Case Report Advance Articles
Recurrent falls as the presentations of Gitelman syndrome in an octogenarian
- 1 Department of Geriatrics and Gerontology, National Cheng Kung University Hospital, College of Medicine, National Cheng Kung University, Tainan 704, Taiwan
- 2 Institute of Allied Health Sciences, College of Medicine, National Cheng Kung University, Tainan 701, Taiwan
- 3 Department of Medicine, University of California San Francisco, San Francisco, CA 94143, USA
- 4 Department of Geriatrics and Gerontology, College of Medicine, National Cheng Kung University, Tainan 701, Taiwan
- 5 Department of Internal Medicine, National Cheng Kung University Hospital, College of Medicine, National Cheng Kung University, Tainan 704, Taiwan
- 6 Division of Nephrology, Department of Internal Medicine, National Taiwan University College of Medicine, Taipei 100, Taiwan
- 7 Division of Nephrology, Department of Internal Medicine, National Taiwan University Hospital, Taipei 100, Taiwan
- 8 Graduate Institute of Toxicology, National Taiwan University College of Medicine, Taipei 100, Taiwan
- 9 Graduate Institute of Medical Education and Bioethics, National Taiwan University College of Medicine, Taipei 100, Taiwan
- 10 Division of Nephrology, Department of Internal Medicine, Min Sheng General Hospital, Taoyuan City 330, Taiwan
- 11 Division of Nephrology, Department of Internal Medicine, National Defense Medical Center, Taipei 104, Taiwan
Received: April 22, 2024 Accepted: January 10, 2025 Published: March 4, 2025
https://doi.org/10.18632/aging.206216How to Cite
Copyright: © 2025 Sun et al. This is an open access article distributed under the terms of the Creative Commons Attribution License (CC BY 4.0), which permits unrestricted use, distribution, and reproduction in any medium, provided the original author and source are credited.
Abstract
Gitelman syndrome (GS) is the most common hereditary renal tubular disorder, with a higher carrier frequency among Asians often overlooked in older adults. Electrolyte imbalances, such as those seen in GS, are crucial considerations for older adults experiencing recurrent falls. We described an 83-year-old diabetic female on metformin, who was admitted due to recurrent falls with the preceding dizziness and palpitations when standing. She had the history of chronic hypokalemia and hypomagnesemia on regular potassium (K+) and magnesium (Mg++) supplementation for 10 years and gout-like arthritis episodes over her shoulder and ankle joints. Her consciousness was alert with normal blood pressure but reduced tendon reflex over bilateral knees. Pertinent laboratory findings included hypokalemic (K+ 2.2 mmol/L) with metabolic alkalosis and high urine K+ excretion, hypomagnesemia (1.1 mg/dl) with hypermagnesuria, but hypocalciuria (UCa/Cr ratio 0.01 mg/mg), high urine salt excretion, and hyperreninemia.
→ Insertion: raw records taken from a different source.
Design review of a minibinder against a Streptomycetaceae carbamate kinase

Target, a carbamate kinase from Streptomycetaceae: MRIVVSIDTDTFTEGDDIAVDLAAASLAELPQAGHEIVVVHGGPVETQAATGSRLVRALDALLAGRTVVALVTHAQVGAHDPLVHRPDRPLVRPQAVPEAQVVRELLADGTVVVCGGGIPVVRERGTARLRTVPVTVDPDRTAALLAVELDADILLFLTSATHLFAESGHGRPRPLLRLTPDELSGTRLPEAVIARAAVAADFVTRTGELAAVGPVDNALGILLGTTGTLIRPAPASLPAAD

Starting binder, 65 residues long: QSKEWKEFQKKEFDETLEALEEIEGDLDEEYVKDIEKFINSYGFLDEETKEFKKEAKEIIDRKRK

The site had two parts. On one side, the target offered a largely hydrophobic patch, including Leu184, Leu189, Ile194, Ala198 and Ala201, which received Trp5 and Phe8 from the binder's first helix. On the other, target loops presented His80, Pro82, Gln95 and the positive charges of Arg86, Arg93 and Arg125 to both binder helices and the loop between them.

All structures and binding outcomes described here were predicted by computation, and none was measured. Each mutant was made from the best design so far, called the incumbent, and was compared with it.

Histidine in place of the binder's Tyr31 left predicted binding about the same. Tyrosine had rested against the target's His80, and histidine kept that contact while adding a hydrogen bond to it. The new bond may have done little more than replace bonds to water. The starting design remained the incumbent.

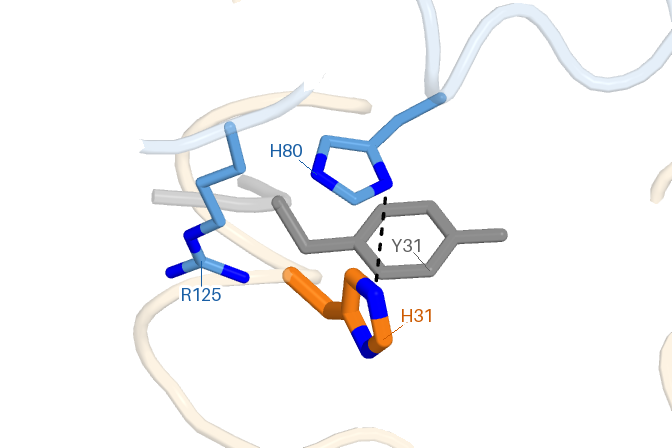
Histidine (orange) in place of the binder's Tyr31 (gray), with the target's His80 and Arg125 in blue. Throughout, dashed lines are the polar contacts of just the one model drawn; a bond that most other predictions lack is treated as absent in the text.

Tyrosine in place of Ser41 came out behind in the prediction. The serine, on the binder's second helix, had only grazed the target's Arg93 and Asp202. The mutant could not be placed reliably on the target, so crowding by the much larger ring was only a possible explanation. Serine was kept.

X-ray of bilateral knees and shoulders demonstrated typical chondrocalcinosis with dense calcification band in the joint space. Targeted Sanger sequencing confirmed GS, identifying a biallelic homozygous deletion mutation (2881-2 delAG) in the exon 24 of SLC12A3 gene as the potential causes of recurrent falls. After aggressive electrolytes correction, her potassium and magnesium levels stabilized, and the patient did not experience further falls. This case, probably the oldest documented patient with GS emphasizes the importance of recognizing atypical presentations of GS in older adults. Careful evaluation and management of electrolyte disturbances in this population may prevent fall recurrence and complications.